The crash itself was over within milliseconds. There was a click of engagement, the whir of them speeding up, the cars disengaged from their tracks and they collided. The metal crunched, glass shattered, and airbags deployed. It sounded painful and two oddly painted bodies were left awkwardly perched in their final resting position.

It wasn't a comfortable sight. The vehicles were mangled and the crash test dummies were left hanging in their seatbelts. Blue "lipstick" and green "mascara" marks were left on the S80's already deflated airbags, various windows were blown out, and body panels were buckled. The cars looked totaled.

And it was all caught on tape. Thirty high-speed cameras simultaneously recorded every millisecond of the accident from above, alongside, and beneath the accident point. Capturing as many as 3000 frames per second, the film will be analyzed and compared to the data that was collected from the various sensors that were placed on each of the cars.

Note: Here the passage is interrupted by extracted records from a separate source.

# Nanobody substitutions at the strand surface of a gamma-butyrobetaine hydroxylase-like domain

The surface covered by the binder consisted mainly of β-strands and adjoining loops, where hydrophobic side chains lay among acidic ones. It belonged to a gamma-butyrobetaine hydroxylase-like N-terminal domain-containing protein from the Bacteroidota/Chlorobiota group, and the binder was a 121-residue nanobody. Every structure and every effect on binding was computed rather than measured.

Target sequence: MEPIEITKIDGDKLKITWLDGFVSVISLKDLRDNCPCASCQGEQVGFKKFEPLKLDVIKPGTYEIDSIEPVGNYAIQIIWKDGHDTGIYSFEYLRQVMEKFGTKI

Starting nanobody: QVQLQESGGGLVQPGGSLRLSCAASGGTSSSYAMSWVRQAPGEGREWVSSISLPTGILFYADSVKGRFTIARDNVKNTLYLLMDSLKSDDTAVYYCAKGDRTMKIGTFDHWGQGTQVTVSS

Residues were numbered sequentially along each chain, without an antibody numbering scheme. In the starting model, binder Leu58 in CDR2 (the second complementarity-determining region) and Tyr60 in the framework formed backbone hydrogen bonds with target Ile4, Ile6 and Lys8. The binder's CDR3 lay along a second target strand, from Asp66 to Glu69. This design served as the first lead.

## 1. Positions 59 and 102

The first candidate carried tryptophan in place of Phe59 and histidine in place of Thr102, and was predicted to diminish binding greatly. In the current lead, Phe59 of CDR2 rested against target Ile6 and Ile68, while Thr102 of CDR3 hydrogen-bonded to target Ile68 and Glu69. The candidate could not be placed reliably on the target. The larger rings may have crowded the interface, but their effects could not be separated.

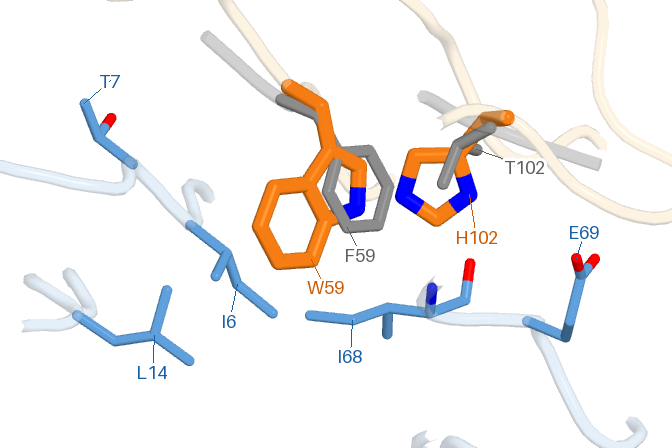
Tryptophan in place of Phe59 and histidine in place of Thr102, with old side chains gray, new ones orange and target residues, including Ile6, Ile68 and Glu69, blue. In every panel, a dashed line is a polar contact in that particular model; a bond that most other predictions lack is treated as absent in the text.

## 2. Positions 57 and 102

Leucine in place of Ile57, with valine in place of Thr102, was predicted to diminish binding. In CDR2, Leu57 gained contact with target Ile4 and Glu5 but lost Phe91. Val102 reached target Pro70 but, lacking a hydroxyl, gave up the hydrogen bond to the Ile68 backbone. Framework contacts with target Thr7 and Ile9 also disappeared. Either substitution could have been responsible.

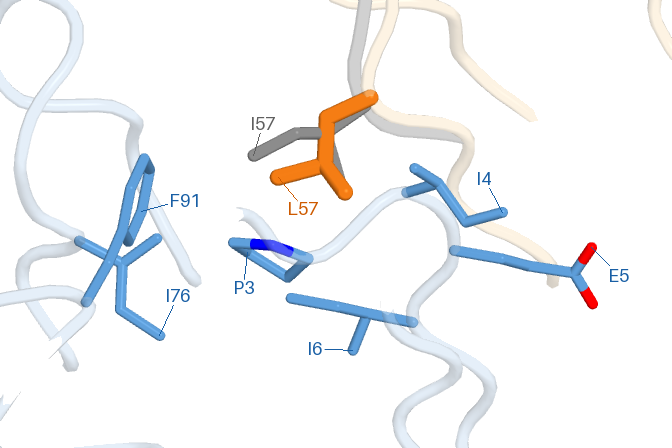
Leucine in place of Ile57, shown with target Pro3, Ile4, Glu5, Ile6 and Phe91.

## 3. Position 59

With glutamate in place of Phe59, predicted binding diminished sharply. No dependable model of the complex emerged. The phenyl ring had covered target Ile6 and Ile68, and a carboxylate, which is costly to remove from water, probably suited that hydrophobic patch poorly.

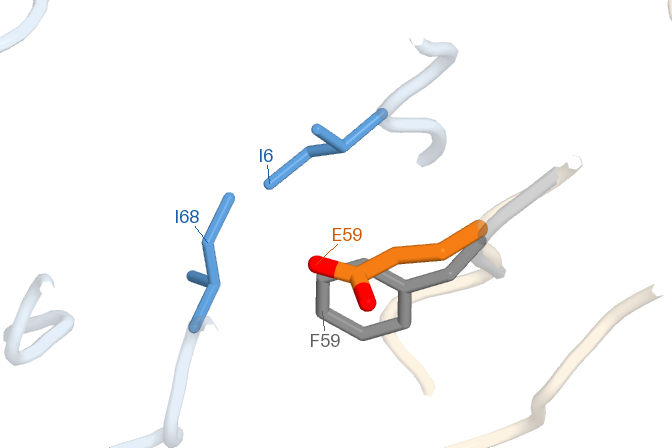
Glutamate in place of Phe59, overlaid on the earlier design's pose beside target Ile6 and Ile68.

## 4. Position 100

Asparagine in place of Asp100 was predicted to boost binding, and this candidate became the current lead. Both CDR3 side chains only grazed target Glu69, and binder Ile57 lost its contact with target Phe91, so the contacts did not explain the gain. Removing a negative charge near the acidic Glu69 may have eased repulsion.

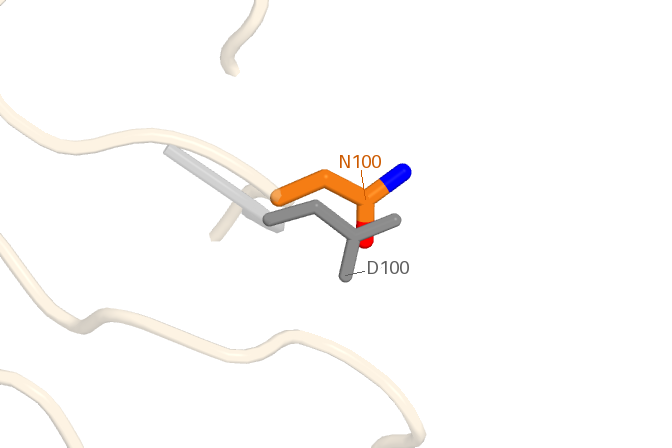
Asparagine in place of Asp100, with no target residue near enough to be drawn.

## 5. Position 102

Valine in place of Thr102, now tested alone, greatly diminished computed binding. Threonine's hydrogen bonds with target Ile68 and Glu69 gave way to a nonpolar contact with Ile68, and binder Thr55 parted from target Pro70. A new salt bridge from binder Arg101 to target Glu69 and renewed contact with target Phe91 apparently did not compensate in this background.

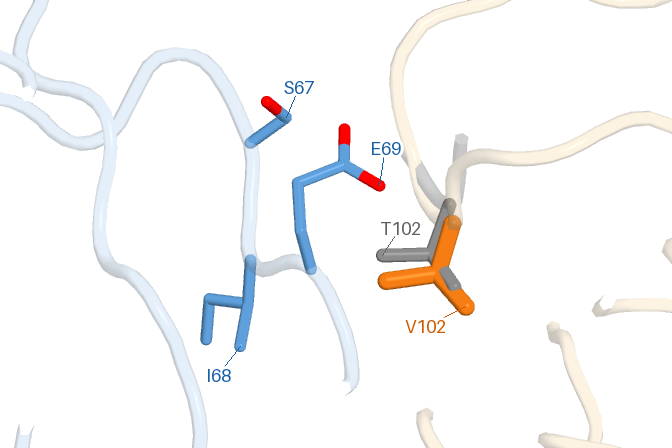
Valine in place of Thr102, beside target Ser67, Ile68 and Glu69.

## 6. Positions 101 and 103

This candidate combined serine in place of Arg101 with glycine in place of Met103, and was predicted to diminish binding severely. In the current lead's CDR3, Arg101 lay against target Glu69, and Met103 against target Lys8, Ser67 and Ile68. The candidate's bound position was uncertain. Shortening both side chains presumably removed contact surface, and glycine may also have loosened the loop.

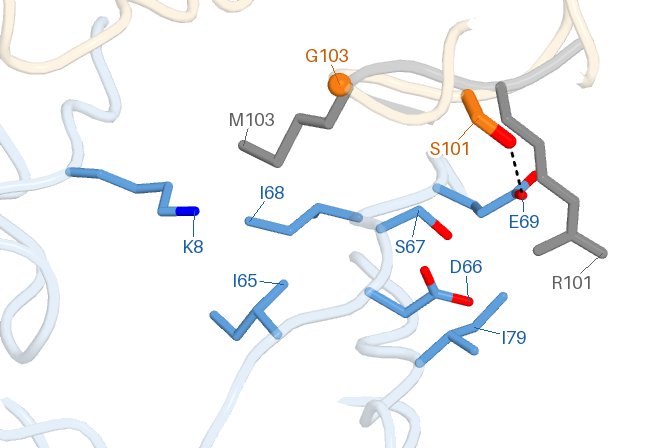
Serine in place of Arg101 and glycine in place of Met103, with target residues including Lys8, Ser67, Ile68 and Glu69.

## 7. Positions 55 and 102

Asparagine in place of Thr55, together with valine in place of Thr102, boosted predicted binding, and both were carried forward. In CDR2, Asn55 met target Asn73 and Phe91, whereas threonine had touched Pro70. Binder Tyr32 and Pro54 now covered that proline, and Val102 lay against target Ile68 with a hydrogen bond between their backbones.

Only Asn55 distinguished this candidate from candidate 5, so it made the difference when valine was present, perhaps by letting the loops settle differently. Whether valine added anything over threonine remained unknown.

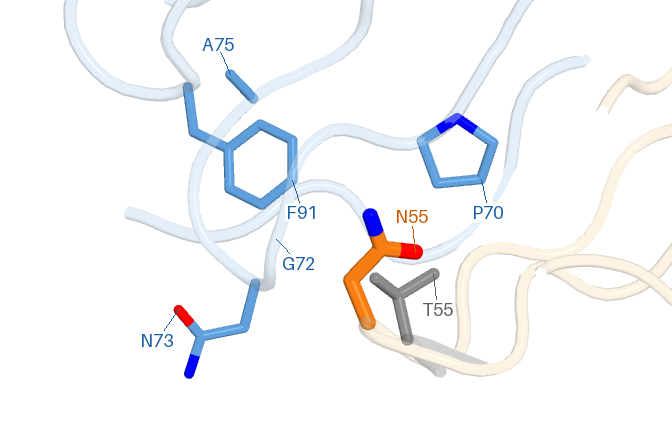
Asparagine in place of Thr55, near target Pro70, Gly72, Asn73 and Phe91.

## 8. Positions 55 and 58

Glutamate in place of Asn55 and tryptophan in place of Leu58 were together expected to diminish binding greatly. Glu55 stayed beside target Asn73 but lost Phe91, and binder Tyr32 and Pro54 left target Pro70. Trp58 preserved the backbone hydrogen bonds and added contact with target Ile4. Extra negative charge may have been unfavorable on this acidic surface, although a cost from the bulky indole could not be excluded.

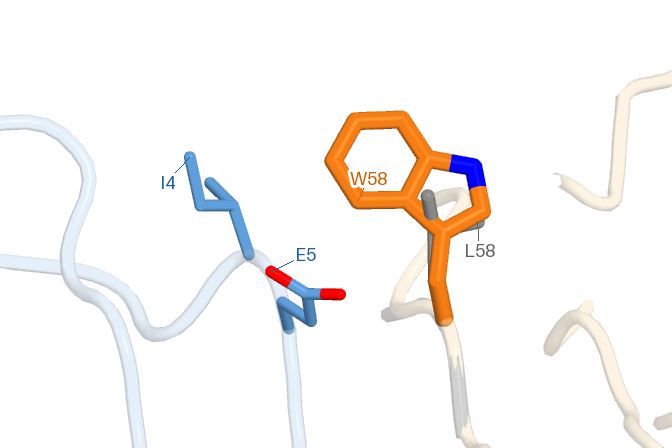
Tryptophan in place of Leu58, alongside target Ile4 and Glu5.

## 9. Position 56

As a result of the new Safety Center…

Will safer, stronger, smarter cars be built? Absolutely. Will every accident prove survivable? No. Why? Because, regardless of how well a vehicle is built, materials and the human body are only able to withstand a certain amount of force, regardless of how many cushions there are to pad them. So, what will probably prove to be the best resource that the new Safety Center will produce? Knowledge. And with that knowledge, better reactive and proactive safety systems will be refined and invented, and more people will be saved from injury or death.